SUPPLIED DATA:
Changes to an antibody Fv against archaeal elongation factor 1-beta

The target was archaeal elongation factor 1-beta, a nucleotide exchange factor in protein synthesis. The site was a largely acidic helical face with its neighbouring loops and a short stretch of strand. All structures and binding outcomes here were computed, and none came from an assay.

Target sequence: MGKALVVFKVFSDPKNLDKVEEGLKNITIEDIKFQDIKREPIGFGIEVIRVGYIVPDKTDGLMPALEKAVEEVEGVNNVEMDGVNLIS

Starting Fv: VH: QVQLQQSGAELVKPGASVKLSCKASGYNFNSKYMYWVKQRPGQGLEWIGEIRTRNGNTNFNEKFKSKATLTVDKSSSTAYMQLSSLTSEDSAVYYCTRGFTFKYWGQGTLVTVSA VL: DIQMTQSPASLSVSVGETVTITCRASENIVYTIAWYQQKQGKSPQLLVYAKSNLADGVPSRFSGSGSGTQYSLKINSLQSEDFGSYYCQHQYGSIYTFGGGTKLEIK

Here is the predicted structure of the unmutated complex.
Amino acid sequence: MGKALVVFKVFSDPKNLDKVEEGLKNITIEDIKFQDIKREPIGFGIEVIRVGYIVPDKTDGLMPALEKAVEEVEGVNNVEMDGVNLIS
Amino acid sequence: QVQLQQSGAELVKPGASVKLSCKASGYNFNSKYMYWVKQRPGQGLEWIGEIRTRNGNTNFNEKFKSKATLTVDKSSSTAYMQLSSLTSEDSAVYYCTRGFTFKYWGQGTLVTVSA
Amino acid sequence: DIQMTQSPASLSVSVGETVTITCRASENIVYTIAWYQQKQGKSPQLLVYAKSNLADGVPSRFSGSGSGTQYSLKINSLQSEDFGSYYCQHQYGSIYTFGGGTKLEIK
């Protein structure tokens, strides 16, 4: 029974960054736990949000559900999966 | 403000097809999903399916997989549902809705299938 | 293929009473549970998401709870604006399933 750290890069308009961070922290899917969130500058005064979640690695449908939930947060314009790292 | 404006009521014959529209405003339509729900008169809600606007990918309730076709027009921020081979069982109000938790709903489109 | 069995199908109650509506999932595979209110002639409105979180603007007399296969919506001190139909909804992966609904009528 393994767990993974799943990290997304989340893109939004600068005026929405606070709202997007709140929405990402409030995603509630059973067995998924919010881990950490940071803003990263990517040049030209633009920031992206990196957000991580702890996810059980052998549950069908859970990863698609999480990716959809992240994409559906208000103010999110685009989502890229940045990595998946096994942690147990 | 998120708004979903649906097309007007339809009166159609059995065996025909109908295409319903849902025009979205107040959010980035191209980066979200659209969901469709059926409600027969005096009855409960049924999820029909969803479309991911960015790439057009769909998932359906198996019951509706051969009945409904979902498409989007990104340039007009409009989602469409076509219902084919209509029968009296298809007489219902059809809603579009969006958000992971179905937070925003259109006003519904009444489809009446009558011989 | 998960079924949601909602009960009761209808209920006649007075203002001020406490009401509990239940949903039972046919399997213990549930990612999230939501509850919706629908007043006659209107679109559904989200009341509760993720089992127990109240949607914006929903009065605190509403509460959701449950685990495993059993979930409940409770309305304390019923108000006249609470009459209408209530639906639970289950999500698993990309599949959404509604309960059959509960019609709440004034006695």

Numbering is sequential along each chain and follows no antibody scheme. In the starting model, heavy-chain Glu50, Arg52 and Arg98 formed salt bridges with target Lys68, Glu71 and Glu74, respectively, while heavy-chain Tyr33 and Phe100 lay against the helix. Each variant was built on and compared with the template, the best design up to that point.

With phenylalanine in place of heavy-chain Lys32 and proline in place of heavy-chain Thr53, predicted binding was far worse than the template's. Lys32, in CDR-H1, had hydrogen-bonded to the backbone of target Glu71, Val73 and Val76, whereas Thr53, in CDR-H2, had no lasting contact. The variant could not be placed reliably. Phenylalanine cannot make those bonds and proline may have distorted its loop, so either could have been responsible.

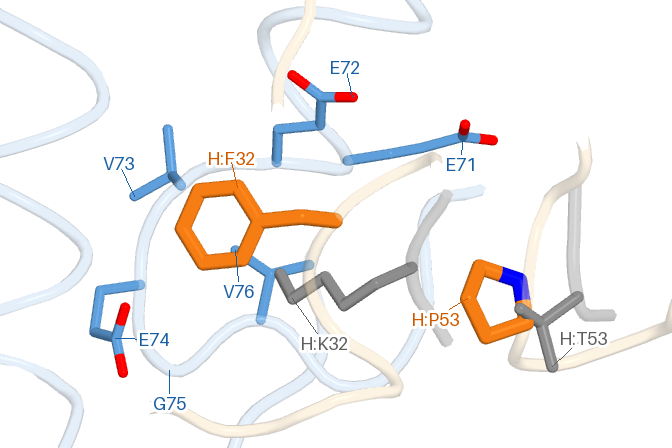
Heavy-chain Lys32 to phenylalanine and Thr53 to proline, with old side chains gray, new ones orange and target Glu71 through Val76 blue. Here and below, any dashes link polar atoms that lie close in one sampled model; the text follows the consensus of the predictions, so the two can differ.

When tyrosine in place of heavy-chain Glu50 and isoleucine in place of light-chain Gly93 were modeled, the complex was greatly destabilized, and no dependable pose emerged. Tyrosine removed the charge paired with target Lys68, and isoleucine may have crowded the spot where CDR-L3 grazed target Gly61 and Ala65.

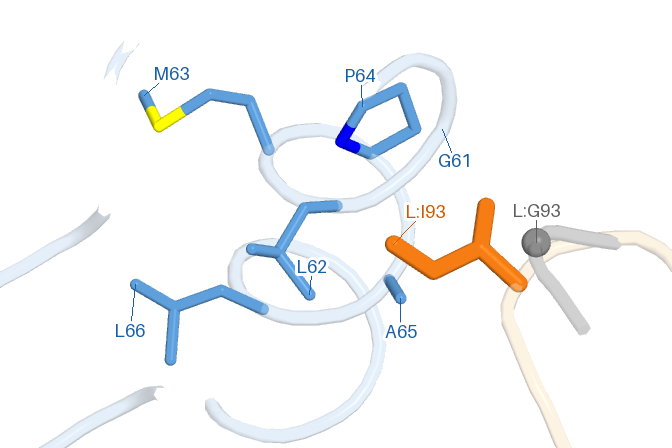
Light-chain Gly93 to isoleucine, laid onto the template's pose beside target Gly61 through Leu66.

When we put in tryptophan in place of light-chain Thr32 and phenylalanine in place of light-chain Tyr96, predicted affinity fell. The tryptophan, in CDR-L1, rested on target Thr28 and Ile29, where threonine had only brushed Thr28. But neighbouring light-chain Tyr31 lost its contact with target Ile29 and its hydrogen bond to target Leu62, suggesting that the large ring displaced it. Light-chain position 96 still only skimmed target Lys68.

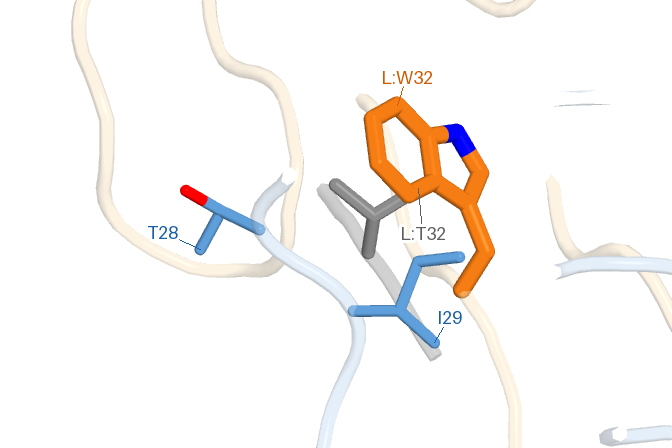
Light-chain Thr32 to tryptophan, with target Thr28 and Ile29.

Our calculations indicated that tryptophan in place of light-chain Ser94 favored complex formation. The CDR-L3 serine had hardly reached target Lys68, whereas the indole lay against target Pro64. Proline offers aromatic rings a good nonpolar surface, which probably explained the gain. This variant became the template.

TASK GOAL:
Repeat the data exactly, without the pictures.

WORKED SOLUTION:
Changes to an antibody Fv against archaeal elongation factor 1-beta

The target was archaeal elongation factor 1-beta, a nucleotide exchange factor in protein synthesis. The site was a largely acidic helical face with its neighbouring loops and a short stretch of strand. All structures and binding outcomes here were computed, and none came from an assay.

Target sequence: MGKALVVFKVFSDPKNLDKVEEGLKNITIEDIKFQDIKREPIGFGIEVIRVGYIVPDKTDGLMPALEKAVEEVEGVNNVEMDGVNLIS

Starting Fv: VH: QVQLQQSGAELVKPGASVKLSCKASGYNFNSKYMYWVKQRPGQGLEWIGEIRTRNGNTNFNEKFKSKATLTVDKSSSTAYMQLSSLTSEDSAVYYCTRGFTFKYWGQGTLVTVSA VL: DIQMTQSPASLSVSVGETVTITCRASENIVYTIAWYQQKQGKSPQLLVYAKSNLADGVPSRFSGSGSGTQYSLKINSLQSEDFGSYYCQHQYGSIYTFGGGTKLEIK

Here is the predicted structure of the unmutated complex.
Amino acid sequence: MGKALVVFKVFSDPKNLDKVEEGLKNITIEDIKFQDIKREPIGFGIEVIRVGYIVPDKTDGLMPALEKAVEEVEGVNNVEMDGVNLIS
Amino acid sequence: QVQLQQSGAELVKPGASVKLSCKASGYNFNSKYMYWVKQRPGQGLEWIGEIRTRNGNTNFNEKFKSKATLTVDKSSSTAYMQLSSLTSEDSAVYYCTRGFTFKYWGQGTLVTVSA
Amino acid sequence: DIQMTQSPASLSVSVGETVTITCRASENIVYTIAWYQQKQGKSPQLLVYAKSNLADGVPSRFSGSGSGTQYSLKINSLQSEDFGSYYCQHQYGSIYTFGGGTKLEIK
């Protein structure tokens, strides 16, 4: 029974960054736990949000559900999966 | 403000097809999903399916997989549902809705299938 | 293929009473549970998401709870604006399933 750290890069308009961070922290899917969130500058005064979640690695449908939930947060314009790292 | 404006009521014959529209405003339509729900008169809600606007990918309730076709027009921020081979069982109000938790709903489109 | 069995199908109650509506999932595979209110002639409105979180603007007399296969919506001190139909909804992966609904009528 393994767990993974799943990290997304989340893109939004600068005026929405606070709202997007709140929405990402409030995603509630059973067995998924919010881990950490940071803003990263990517040049030209633009920031992206990196957000991580702890996810059980052998549950069908859970990863698609999480990716959809992240994409559906208000103010999110685009989502890229940045990595998946096994942690147990 | 998120708004979903649906097309007007339809009166159609059995065996025909109908295409319903849902025009979205107040959010980035191209980066979200659209969901469709059926409600027969005096009855409960049924999820029909969803479309991911960015790439057009769909998932359906198996019951509706051969009945409904979902498409989007990104340039007009409009989602469409076509219902084919209509029968009296298809007489219902059809809603579009969006958000992971179905937070925003259109006003519904009444489809009446009558011989 | 998960079924949601909602009960009761209808209920006649007075203002001020406490009401509990239940949903039972046919399997213990549930990612999230939501509850919706629908007043006659209107679109559904989200009341509760993720089992127990109240949607914006929903009065605190509403509460959701449950685990495993059993979930409940409770309305304390019923108000006249609470009459209408209530639906639970289950999500698993990309599949959404509604309960059959509960019609709440004034006695």

Numbering is sequential along each chain and follows no antibody scheme. In the starting model, heavy-chain Glu50, Arg52 and Arg98 formed salt bridges with target Lys68, Glu71 and Glu74, respectively, while heavy-chain Tyr33 and Phe100 lay against the helix. Each variant was built on and compared with the template, the best design up to that point.

With phenylalanine in place of heavy-chain Lys32 and proline in place of heavy-chain Thr53, predicted binding was far worse than the template's. Lys32, in CDR-H1, had hydrogen-bonded to the backbone of target Glu71, Val73 and Val76, whereas Thr53, in CDR-H2, had no lasting contact. The variant could not be placed reliably. Phenylalanine cannot make those bonds and proline may have distorted its loop, so either could have been responsible.

Heavy-chain Lys32 to phenylalanine and Thr53 to proline, with old side chains gray, new ones orange and target Glu71 through Val76 blue. Here and below, any dashes link polar atoms that lie close in one sampled model; the text follows the consensus of the predictions, so the two can differ.

When tyrosine in place of heavy-chain Glu50 and isoleucine in place of light-chain Gly93 were modeled, the complex was greatly destabilized, and no dependable pose emerged. Tyrosine removed the charge paired with target Lys68, and isoleucine may have crowded the spot where CDR-L3 grazed target Gly61 and Ala65.

Light-chain Gly93 to isoleucine, laid onto the template's pose beside target Gly61 through Leu66.

When we put in tryptophan in place of light-chain Thr32 and phenylalanine in place of light-chain Tyr96, predicted affinity fell. The tryptophan, in CDR-L1, rested on target Thr28 and Ile29, where threonine had only brushed Thr28. But neighbouring light-chain Tyr31 lost its contact with target Ile29 and its hydrogen bond to target Leu62, suggesting that the large ring displaced it. Light-chain position 96 still only skimmed target Lys68.

Light-chain Thr32 to tryptophan, with target Thr28 and Ile29.

Our calculations indicated that tryptophan in place of light-chain Ser94 favored complex formation. The CDR-L3 serine had hardly reached target Lys68, whereas the indole lay against target Pro64. Proline offers aromatic rings a good nonpolar surface, which probably explained the gain. This variant became the template.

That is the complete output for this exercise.